Provide training and supervision in recovery-oriented work. Along with monitoring and feedback, we also recommend on-going training and supervision. In our own experience in training ACT teams at the ACT Center of Indiana and the NY State Training Institute for ACT and Recovery Based Practice we have found the need to develop clinical practice skills as well as the need to develop, foster, and reinforce the attitudinal and value shifts required for a recovery-oriented practice. In NY, all ACT staff receive training on recovery and exposure to the IMR toolkit (Mueser & Gingerich, 2002). In a recent observational study of ACT team members’ responses to this training, Felton, Barr, Clark, and Tsemberis (2006) observed that the majority of the trainees responded positively to the training, including accounts of working with consumers using the IMR strategies. There were several challenges observed. One of the most frequently stated concerns by trainees is how to work with consumers who ‘will not admit that they are mentally ill.’ One practical solution offered by a trainee was to consider that perhaps the first step in recovery was to assist the consumer to recognize the way that their symptoms interfere with their life’s goals. During the course of training, trainees began to shift their perspective from a symptom-dominant view to describing their service recipients in holistic terms: “in terms of their talents, strengths, and social and emotional concerns” (p. 117). Both ACT Centers include consumers as co-trainers. They help develop and present training materials. They also provide personal stories of recovery and what helped them in the process so that trainees can see strong examples of recovery in action. This training practice also models the inclusion of consumers as colleagues.

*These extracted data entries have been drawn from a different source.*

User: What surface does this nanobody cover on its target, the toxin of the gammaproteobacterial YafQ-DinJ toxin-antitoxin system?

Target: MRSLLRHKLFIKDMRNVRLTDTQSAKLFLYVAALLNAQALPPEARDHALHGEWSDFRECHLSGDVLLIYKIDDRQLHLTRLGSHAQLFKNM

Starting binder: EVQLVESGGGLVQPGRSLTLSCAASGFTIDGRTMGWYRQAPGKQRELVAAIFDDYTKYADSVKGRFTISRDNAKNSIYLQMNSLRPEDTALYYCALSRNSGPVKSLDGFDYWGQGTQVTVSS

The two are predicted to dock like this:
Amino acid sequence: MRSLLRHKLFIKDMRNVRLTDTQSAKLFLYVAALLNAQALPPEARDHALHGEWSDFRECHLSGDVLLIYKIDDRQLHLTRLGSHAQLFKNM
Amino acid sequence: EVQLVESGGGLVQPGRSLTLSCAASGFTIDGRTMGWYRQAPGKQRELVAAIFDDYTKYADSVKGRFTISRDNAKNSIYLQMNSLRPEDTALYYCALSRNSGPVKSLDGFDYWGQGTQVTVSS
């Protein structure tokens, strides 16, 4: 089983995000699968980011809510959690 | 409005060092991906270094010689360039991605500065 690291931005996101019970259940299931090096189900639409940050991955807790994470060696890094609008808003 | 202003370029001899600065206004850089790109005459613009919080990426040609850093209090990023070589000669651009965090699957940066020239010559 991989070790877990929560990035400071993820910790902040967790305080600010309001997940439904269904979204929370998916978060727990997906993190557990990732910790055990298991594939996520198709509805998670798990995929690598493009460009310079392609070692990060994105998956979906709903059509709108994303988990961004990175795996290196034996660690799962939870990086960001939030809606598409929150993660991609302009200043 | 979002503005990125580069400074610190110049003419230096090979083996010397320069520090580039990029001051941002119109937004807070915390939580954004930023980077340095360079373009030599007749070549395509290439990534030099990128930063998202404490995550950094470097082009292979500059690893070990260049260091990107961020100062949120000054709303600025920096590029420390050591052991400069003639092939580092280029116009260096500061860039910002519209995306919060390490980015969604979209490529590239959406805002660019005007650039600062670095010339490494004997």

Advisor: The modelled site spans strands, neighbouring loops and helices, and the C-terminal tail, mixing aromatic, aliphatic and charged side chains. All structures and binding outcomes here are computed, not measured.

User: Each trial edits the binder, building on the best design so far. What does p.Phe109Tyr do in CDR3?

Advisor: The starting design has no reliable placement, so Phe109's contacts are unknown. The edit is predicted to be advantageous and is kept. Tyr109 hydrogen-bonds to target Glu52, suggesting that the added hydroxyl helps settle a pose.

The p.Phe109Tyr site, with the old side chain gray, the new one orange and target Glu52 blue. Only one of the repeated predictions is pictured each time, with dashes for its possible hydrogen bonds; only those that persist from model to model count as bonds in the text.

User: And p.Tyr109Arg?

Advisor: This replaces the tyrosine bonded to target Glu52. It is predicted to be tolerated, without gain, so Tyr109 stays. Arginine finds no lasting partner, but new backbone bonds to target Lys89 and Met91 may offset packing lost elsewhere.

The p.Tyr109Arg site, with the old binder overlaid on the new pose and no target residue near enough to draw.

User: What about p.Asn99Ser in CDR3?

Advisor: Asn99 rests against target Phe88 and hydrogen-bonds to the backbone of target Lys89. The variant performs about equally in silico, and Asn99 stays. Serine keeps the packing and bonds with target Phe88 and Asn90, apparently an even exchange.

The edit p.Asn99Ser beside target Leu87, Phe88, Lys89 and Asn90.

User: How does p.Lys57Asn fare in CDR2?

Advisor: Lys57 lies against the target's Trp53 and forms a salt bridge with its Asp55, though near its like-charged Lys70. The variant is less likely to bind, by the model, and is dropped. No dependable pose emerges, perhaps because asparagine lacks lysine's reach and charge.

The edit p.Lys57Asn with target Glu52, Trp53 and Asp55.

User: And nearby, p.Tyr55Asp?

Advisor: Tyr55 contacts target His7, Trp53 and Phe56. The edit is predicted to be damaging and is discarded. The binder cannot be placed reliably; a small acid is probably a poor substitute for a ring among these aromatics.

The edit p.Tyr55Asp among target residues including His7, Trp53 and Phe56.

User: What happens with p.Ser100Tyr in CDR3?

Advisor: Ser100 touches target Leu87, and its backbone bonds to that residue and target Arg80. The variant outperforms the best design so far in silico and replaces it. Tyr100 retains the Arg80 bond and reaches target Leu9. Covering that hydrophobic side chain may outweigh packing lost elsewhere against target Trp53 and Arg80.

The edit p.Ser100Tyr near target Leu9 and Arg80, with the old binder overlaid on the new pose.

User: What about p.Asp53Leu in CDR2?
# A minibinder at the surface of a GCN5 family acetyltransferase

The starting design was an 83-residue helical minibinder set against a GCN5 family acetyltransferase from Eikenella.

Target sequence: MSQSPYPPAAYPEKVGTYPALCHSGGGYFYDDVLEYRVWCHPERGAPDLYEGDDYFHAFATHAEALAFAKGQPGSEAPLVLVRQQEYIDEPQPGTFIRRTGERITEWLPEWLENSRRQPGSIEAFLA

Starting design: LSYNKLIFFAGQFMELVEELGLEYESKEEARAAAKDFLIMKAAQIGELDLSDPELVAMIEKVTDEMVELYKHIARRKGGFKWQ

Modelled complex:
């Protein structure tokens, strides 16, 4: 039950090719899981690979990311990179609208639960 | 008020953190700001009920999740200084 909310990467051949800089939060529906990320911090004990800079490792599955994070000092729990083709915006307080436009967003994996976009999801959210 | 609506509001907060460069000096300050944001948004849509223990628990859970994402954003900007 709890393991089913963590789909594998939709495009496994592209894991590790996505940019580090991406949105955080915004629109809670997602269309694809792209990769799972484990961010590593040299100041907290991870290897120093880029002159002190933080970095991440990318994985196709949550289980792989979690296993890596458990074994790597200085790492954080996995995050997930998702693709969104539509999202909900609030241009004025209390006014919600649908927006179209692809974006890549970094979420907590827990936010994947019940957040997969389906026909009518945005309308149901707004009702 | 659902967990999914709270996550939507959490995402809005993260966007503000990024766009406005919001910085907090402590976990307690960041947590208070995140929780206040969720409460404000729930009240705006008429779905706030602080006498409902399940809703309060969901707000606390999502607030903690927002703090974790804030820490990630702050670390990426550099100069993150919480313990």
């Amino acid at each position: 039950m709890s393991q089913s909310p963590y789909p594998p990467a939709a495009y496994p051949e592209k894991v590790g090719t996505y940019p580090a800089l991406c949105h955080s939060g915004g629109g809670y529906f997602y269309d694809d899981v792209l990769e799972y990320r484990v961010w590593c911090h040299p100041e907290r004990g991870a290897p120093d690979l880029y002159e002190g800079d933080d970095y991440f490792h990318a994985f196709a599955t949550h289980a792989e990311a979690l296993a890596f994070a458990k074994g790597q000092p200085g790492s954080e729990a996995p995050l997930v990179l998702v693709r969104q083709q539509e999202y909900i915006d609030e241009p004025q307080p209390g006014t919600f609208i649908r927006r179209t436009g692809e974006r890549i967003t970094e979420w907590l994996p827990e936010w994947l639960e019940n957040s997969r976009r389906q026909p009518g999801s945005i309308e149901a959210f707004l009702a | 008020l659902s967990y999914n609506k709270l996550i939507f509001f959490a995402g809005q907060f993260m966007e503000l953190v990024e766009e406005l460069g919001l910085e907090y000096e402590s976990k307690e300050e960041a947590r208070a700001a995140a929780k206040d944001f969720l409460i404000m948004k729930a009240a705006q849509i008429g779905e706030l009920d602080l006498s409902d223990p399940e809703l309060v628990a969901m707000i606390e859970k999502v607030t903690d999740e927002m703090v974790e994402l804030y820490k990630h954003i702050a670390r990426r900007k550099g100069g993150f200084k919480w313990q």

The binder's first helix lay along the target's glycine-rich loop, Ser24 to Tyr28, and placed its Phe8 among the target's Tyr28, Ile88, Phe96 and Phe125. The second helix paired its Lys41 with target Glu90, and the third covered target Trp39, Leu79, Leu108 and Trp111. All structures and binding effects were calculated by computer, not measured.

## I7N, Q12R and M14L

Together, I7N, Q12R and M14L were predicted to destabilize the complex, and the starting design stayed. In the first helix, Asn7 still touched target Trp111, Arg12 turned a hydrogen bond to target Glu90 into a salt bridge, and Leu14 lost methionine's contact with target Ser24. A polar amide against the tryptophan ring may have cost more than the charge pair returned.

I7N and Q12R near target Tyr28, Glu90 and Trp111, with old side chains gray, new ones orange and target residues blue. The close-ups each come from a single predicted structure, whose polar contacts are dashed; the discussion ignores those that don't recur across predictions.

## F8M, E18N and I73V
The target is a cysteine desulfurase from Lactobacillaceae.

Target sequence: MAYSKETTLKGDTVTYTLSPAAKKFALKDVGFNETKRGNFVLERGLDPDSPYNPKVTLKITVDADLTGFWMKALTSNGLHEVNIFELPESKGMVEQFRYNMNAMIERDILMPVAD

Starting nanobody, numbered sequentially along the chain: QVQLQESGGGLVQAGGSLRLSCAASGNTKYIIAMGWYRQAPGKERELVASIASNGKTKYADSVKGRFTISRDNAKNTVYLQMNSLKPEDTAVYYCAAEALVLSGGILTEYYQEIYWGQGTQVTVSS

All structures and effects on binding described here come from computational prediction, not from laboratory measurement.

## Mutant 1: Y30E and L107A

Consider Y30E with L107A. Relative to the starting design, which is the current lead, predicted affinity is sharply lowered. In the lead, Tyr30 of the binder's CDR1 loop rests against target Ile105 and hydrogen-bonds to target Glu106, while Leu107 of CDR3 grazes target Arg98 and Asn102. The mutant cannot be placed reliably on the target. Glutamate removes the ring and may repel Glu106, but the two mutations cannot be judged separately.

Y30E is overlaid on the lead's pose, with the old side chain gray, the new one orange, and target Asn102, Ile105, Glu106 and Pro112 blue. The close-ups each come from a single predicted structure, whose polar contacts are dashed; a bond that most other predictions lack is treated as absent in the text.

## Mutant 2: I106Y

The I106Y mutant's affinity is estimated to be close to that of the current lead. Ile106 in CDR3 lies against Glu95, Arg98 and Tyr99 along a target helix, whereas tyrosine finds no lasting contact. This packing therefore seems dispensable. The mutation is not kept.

Hire consumers as ACT team staff members. The work of Solomon and others has established that case management teams comprised of consumers can be as effective as teams comprised of non-consumer professionals (Solomon & Draine, 1995), and there is evidence that consumer peer specialists on an ACT team can have a positive impact on the outcomes for service recipients (Felton et al., 1995). Consumers can have a powerful effect on non-consumer providers by changing the nature of the team meetings and serving to humanize the team by introducing their perspective (Solomon & Draine, 1998). It is also apparent that consumers approach the role of case management differently than do non-consumer professionals, drawing more on their self-management techniques and role modeling in their interventions with service recipients (Lyons, Cook, Rath, Karver, & Slagg, 1996; Paulson et al., 1999). Thus, the inclusion of consumer providers on ACT teams is a natural way to enhance recovery-orientation.
Recovery-oriented practice and ACT have sometimes been viewed as incompatible. While we may debate the percentage of people who can recover fully or discuss the best methodology for measuring recovery, there is no doubt that the principles identified by the recovery movement—consumer choice, hope, respect, patience, and compassion can and must be incorporated into today’s ACT teams.